Regardless of the method your neurologist chooses, however, your coding will not change.

Example: You would report destruction of a single lumbar facet joint using alcohol with 64622. For destruction using thermal techniques, you would still choose 64622.

The most common nerve destruction codes are: 

Neurolytic destruction codes 64622 (Destruction by neurolytic agent, paravertebral facet joint nerve; lumbar or sacral, single level) and +64623 (... lumbar or sacral, each additional level [list separately in addition to code for primary procedure]).

4. Turn to 50 for Bilateral Injections

 For facet injections 64475-64476, transforaminal epidurals 64483-64484 and destruction procedures 64622-64623, you may append modifier 50 (Bilateral procedure) if the doctor targets the nerve on both sides of the spine.

Bilateral claims will reimburse at 150 percent of the usual fee for a unilateral procedure, but documentation must support the claim by clearly identifying that the neurologist treated the nerve(s) on both sides of the spine.

Example: Because the facet joints are on either side of the vertebrae, physicians often perform bilateral facet injections.

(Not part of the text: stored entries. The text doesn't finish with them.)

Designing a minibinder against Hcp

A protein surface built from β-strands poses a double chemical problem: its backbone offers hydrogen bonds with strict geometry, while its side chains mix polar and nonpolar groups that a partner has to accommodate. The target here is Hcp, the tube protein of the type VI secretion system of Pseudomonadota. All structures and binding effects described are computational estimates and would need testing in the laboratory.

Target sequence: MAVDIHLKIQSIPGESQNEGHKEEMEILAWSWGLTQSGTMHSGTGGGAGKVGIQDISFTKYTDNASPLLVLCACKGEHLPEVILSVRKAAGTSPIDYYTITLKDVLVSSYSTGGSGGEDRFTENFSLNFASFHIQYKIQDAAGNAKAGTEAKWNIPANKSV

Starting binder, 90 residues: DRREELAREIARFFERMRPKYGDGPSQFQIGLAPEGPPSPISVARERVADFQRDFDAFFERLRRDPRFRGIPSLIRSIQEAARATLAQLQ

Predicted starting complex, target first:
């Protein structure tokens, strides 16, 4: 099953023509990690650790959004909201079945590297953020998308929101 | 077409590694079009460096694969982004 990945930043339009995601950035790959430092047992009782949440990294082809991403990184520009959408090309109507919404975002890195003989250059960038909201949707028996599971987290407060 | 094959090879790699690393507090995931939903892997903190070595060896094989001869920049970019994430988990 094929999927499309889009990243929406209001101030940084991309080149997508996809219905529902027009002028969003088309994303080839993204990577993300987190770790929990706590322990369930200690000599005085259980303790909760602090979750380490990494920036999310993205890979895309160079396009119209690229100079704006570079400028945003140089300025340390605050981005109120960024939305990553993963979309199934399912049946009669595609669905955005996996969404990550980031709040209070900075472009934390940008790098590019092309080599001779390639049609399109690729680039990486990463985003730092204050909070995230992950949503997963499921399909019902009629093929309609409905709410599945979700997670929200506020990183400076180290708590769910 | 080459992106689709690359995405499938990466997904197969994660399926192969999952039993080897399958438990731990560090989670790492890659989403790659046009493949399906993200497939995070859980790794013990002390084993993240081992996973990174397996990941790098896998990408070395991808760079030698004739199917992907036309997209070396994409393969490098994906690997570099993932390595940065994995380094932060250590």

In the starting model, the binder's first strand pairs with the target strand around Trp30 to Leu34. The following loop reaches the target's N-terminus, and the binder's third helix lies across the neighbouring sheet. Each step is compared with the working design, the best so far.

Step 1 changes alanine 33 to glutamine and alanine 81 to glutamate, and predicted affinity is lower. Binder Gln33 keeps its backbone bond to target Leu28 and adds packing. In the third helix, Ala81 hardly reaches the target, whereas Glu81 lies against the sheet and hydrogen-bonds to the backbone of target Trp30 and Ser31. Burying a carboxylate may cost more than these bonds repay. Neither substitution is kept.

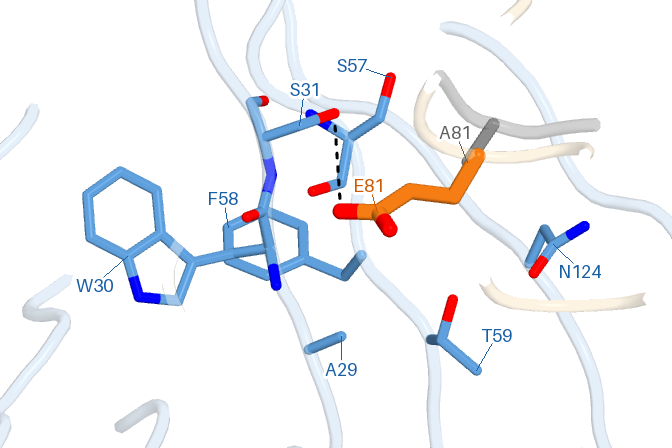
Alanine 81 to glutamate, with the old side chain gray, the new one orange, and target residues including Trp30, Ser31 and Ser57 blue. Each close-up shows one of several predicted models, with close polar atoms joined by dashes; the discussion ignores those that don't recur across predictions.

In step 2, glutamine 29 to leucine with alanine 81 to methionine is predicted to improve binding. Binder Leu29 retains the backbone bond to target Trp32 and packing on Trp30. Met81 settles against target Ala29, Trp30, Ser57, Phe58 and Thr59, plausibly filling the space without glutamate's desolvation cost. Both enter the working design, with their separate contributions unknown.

For instance, the neurologist may inject a steroid at the L3/L4 and L4/L5 joints, on both the right and left side. In this case, you should report 64475-50 and 64476-50.

Don't Forget Guidance With Facet Blocks

Remember, you can also charge separately for fluoroscopic guidance 76005 (Fluoroscopic guidance and localization of needle or catheter tip for spine or paraspinous diagnostic or therapeutic injection procedures [epidural, transforaminal epidural, subarachnoid, paravertebral facet joint, paravertebral facet joint nerve or sacroiliac joint], including neurolytic agent destruction) with facet joint injections.

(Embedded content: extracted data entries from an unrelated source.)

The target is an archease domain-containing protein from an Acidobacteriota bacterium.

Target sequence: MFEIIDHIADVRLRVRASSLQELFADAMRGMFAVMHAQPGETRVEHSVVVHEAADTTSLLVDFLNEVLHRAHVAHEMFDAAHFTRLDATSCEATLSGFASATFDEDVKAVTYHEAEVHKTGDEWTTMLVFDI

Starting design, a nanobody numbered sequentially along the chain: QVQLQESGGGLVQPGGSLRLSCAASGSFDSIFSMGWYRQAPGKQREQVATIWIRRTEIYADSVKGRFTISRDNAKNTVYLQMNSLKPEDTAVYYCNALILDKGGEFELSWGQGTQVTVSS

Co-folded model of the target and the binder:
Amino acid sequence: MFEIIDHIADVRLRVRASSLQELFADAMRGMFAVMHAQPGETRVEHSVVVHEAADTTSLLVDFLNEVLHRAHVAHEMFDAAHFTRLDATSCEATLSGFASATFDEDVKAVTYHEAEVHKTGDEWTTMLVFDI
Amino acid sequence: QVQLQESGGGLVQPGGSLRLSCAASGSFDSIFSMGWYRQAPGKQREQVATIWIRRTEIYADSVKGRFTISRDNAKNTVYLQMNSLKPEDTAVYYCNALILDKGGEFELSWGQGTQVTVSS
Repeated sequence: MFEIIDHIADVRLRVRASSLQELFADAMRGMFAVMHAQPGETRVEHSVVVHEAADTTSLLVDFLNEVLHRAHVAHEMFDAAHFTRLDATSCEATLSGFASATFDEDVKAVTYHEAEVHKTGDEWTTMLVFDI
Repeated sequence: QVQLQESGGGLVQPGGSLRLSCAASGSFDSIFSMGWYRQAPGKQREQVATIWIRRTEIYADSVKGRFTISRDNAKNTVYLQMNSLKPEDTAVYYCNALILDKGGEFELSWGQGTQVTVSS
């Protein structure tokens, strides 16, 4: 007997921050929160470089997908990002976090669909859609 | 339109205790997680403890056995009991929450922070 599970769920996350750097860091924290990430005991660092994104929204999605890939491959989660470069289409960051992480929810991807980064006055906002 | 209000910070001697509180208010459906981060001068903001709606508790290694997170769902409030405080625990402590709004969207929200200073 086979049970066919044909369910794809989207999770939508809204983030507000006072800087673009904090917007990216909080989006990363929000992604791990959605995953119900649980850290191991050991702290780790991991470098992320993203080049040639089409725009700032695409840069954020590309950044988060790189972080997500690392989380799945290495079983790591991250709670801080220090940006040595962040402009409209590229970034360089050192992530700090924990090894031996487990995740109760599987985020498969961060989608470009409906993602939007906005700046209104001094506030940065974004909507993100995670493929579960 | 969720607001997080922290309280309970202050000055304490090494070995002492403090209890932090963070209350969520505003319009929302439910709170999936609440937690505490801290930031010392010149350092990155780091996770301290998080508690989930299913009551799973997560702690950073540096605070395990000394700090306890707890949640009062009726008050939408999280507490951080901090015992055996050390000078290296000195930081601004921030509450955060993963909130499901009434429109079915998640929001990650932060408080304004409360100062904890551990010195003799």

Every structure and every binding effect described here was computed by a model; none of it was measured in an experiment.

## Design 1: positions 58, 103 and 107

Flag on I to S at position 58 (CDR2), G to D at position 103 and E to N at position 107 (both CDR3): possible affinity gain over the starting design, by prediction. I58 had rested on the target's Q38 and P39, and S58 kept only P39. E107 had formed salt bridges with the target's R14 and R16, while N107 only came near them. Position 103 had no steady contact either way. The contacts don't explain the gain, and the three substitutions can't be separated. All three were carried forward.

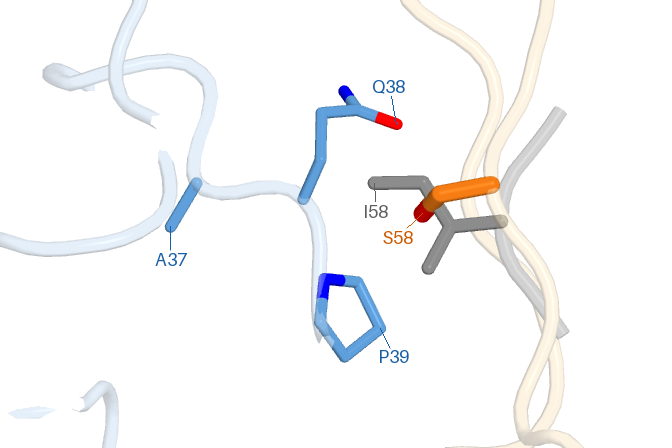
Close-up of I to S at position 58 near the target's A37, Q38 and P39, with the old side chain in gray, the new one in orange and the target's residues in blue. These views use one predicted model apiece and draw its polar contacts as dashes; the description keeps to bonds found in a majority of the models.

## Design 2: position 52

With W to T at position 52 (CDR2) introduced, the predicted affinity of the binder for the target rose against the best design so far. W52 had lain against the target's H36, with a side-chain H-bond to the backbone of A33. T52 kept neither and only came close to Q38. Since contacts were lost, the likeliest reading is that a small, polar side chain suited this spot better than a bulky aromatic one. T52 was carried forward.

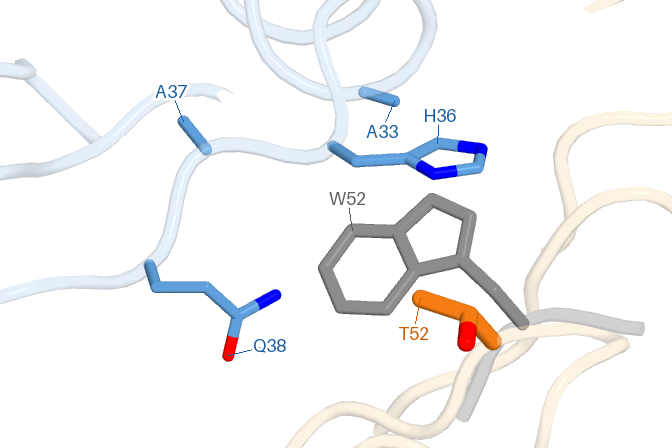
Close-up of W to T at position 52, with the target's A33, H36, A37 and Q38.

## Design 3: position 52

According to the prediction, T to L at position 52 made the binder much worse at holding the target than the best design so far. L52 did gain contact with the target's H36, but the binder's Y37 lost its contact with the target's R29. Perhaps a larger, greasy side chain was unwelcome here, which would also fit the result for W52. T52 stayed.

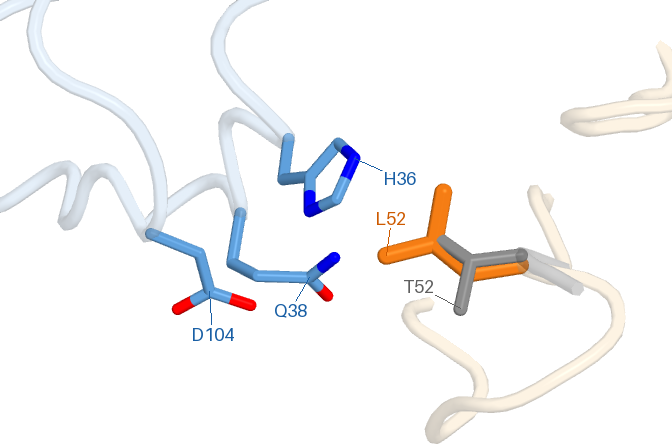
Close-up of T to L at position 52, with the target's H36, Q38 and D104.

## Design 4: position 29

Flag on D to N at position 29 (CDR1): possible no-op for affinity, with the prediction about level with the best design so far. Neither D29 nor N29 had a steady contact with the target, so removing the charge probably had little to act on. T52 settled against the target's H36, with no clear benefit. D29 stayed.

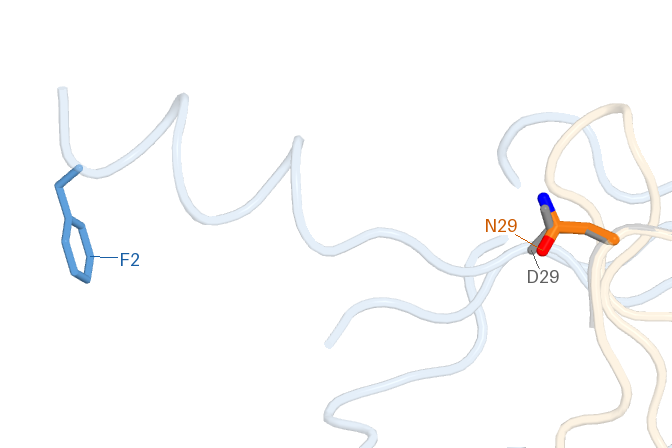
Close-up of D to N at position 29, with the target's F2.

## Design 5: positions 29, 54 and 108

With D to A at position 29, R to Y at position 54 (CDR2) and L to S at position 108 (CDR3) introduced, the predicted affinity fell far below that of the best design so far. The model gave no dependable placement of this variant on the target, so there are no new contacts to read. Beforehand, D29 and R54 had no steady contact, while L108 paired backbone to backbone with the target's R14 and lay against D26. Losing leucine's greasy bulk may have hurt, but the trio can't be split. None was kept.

Report a single unit of 76005 regardless of the number of levels the neurologist injects.

5. Charge for Drug Supplies

You can often bill separately for the drug the neurologist injects, depending on the procedure, says Tonia Raley, CPC, claims processing manager for Medical Information Solutions in Phoenix.

Nerve block drugs can include anesthetics, anti-spasmodics, opioids or steroids/anti-inflammatories.

Physicians commonly use:  

Bupivacaine/Marcaine - S0020 (Injection, bupivacaine HCl, 30 ml)
 

Depo-Medrol - J1020, J1030 and J1040 (Injection, methylprednisolone acetate, 20 mg, 40mg and 80 mg)
 

Kenalog - J3301 (Injection, triamcinolone acetonide, per 10 mg). You will probably report J3490 (Unclassified drugs) for drugs not listed in HCPCS.

Bonus Tip: Agent Can Help Determine CPT Coding

One way to differentiate nerve blocks from destruction procedures is to pay attention to the agent the neurologist administers. For steroids or anesthetics, look to the nerve block codes. For neurolytic substances, such as alcohol, phenol or iced saline solutions, you should select a nerve destruction code.